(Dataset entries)
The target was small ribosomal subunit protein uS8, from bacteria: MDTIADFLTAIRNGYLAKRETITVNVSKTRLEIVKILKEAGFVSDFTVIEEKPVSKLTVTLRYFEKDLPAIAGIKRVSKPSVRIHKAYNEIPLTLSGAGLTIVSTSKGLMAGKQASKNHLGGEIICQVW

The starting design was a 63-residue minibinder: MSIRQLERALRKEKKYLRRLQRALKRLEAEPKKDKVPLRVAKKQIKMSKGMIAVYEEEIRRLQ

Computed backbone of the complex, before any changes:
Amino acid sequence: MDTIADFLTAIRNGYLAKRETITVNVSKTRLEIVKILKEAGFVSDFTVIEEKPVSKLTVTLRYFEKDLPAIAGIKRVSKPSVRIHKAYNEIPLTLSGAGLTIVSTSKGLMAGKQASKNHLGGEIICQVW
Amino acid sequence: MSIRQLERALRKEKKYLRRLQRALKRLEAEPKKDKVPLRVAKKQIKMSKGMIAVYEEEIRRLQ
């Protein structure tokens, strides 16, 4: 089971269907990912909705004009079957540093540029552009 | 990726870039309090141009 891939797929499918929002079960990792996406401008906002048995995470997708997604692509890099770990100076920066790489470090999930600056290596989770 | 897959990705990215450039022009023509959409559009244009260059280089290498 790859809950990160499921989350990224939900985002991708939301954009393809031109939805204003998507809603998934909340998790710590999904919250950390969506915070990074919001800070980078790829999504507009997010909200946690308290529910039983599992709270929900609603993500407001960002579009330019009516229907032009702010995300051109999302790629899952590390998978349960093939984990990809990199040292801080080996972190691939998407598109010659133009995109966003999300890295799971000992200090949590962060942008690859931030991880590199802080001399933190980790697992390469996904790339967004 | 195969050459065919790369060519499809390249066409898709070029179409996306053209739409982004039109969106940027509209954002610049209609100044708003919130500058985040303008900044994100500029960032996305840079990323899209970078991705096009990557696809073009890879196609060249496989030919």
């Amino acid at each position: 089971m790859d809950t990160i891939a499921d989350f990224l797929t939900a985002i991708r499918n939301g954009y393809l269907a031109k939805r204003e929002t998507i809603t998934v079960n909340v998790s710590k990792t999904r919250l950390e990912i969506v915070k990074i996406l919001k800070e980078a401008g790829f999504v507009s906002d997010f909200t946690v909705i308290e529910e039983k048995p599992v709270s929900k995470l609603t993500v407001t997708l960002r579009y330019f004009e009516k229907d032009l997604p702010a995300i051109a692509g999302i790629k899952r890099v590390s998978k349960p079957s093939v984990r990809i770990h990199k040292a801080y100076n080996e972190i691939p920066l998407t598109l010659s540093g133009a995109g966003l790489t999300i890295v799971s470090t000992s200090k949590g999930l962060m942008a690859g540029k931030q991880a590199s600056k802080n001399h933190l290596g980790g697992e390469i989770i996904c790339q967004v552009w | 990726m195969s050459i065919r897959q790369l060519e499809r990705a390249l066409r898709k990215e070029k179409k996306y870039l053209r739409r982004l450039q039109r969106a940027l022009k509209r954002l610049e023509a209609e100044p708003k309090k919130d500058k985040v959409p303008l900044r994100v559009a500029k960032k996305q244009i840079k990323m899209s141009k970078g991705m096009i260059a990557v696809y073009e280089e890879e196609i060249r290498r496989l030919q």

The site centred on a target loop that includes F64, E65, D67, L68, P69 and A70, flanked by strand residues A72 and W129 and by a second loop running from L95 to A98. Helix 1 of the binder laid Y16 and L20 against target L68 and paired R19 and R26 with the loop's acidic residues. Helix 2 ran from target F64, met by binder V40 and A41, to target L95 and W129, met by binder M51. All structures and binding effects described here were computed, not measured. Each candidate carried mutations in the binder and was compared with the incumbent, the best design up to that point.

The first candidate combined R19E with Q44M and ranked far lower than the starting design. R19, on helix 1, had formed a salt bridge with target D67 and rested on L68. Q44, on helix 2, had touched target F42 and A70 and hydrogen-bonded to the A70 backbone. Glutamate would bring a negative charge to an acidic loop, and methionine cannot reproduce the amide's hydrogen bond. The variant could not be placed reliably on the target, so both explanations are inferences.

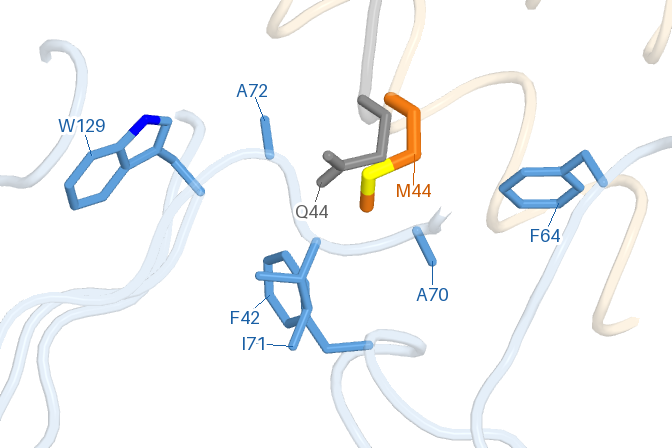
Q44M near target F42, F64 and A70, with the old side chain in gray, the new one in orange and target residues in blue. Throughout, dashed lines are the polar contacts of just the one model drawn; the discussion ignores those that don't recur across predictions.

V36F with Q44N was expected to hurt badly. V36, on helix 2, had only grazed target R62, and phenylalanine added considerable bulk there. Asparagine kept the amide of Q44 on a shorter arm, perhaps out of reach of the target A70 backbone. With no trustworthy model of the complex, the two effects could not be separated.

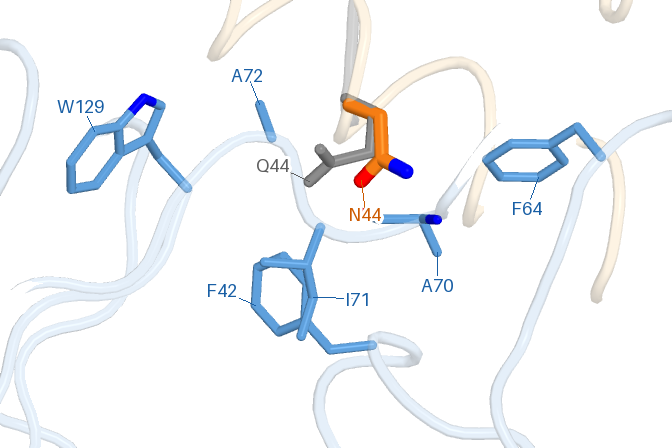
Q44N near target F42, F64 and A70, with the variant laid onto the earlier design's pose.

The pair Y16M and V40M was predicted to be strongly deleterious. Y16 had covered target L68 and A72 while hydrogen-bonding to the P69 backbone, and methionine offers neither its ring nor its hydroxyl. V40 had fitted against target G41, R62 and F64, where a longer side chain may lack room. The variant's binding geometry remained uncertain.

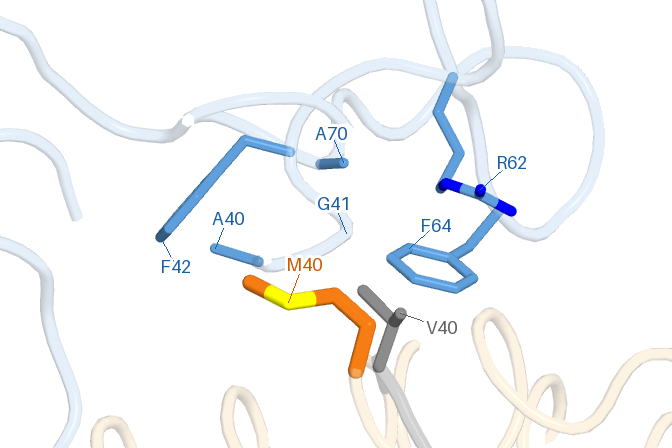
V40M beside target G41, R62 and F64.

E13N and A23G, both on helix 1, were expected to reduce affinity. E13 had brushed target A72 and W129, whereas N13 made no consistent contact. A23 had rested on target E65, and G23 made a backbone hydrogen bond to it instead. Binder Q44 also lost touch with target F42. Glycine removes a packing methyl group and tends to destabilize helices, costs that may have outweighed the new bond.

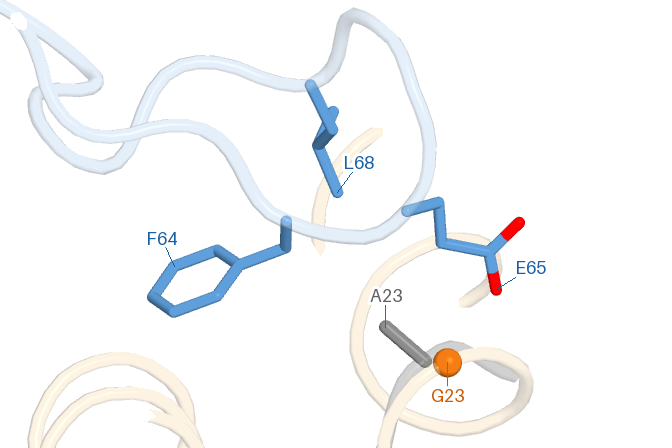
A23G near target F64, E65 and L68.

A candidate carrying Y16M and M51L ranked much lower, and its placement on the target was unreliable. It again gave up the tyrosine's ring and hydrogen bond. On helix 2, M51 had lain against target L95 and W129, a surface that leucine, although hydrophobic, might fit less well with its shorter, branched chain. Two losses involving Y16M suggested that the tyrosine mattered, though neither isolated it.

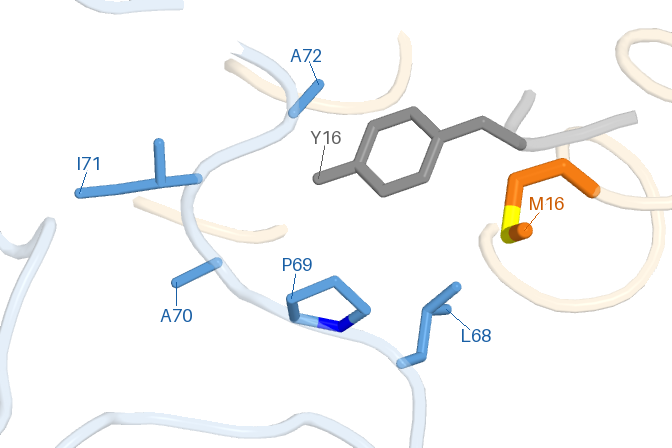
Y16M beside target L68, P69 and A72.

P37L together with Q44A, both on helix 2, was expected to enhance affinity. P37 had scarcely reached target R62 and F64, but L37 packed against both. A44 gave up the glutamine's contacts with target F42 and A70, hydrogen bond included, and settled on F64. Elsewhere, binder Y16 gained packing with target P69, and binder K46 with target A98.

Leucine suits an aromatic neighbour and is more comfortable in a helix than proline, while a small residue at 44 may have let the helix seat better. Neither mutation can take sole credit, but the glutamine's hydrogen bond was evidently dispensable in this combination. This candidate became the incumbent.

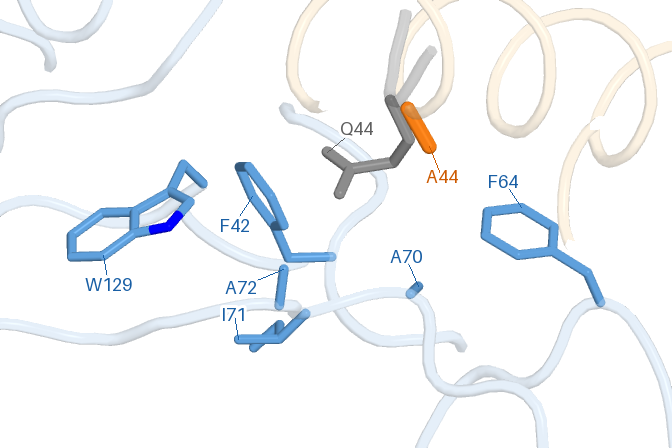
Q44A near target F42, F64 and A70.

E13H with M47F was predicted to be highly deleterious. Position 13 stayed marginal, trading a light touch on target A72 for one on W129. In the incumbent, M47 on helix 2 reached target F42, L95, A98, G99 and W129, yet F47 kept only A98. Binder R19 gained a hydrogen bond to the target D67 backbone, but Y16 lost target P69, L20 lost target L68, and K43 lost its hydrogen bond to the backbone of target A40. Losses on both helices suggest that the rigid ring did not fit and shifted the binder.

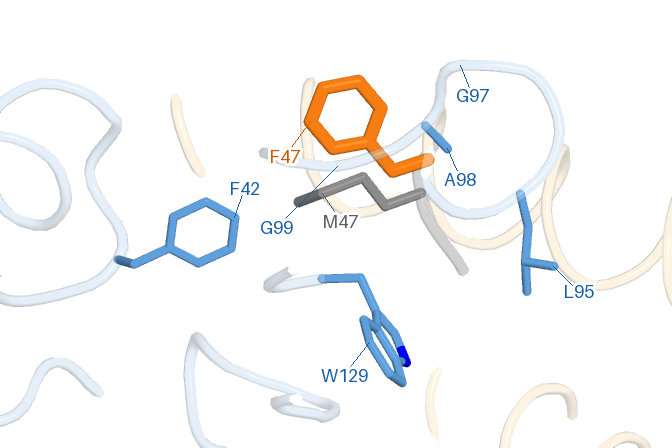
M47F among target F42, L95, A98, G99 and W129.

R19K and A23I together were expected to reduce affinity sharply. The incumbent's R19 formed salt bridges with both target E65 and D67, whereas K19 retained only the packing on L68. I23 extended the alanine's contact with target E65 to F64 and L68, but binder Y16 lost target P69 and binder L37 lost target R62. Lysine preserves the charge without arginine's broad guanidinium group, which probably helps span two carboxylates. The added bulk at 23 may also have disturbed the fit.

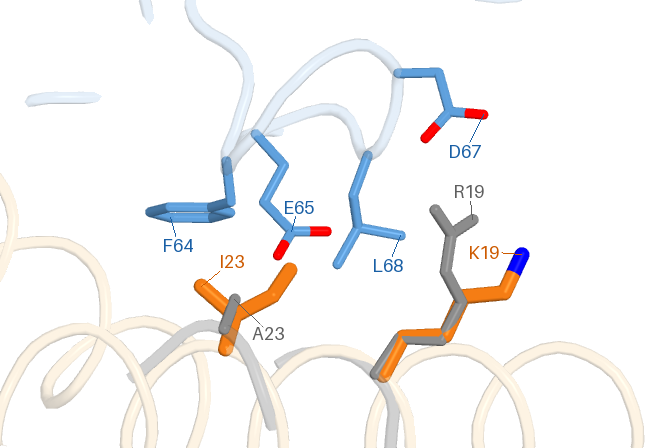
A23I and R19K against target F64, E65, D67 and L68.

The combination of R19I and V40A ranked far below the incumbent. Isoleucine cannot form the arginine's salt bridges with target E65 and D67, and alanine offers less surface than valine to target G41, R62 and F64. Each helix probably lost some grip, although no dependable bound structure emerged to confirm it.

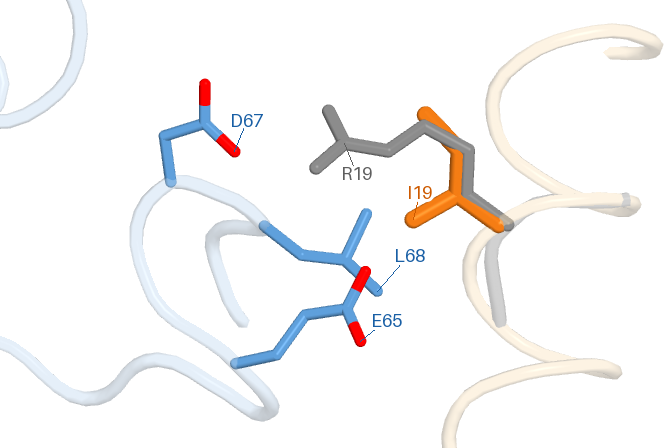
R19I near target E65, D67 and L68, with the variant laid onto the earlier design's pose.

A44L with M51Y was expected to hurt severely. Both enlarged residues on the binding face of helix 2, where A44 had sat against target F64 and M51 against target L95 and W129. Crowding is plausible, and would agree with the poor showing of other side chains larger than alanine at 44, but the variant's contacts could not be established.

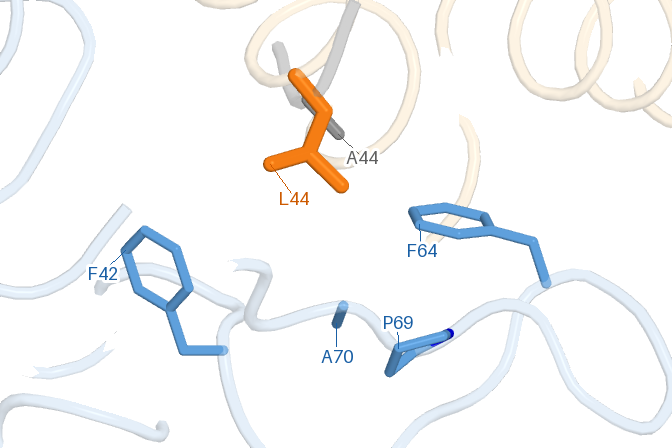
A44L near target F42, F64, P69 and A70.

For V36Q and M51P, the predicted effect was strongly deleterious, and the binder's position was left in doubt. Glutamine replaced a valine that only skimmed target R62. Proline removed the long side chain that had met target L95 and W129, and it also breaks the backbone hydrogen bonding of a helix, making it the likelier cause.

• _INSTRUCTIONS TO FOLLOW_
Would you copy the lines above exactly, starting with the one that has "V40M beside target G41, R62 and F64." and ending with the one that has "Q44A near target F42, F64 and A70.", both included, without the pictures?

• _TASK RESULT_
V40M beside target G41, R62 and F64.

E13N and A23G, both on helix 1, were expected to reduce affinity. E13 had brushed target A72 and W129, whereas N13 made no consistent contact. A23 had rested on target E65, and G23 made a backbone hydrogen bond to it instead. Binder Q44 also lost touch with target F42. Glycine removes a packing methyl group and tends to destabilize helices, costs that may have outweighed the new bond.

A23G near target F64, E65 and L68.

A candidate carrying Y16M and M51L ranked much lower, and its placement on the target was unreliable. It again gave up the tyrosine's ring and hydrogen bond. On helix 2, M51 had lain against target L95 and W129, a surface that leucine, although hydrophobic, might fit less well with its shorter, branched chain. Two losses involving Y16M suggested that the tyrosine mattered, though neither isolated it.

Y16M beside target L68, P69 and A72.

P37L together with Q44A, both on helix 2, was expected to enhance affinity. P37 had scarcely reached target R62 and F64, but L37 packed against both. A44 gave up the glutamine's contacts with target F42 and A70, hydrogen bond included, and settled on F64. Elsewhere, binder Y16 gained packing with target P69, and binder K46 with target A98.

Leucine suits an aromatic neighbour and is more comfortable in a helix than proline, while a small residue at 44 may have let the helix seat better. Neither mutation can take sole credit, but the glutamine's hydrogen bond was evidently dispensable in this combination. This candidate became the incumbent.

Q44A near target F42, F64 and A70.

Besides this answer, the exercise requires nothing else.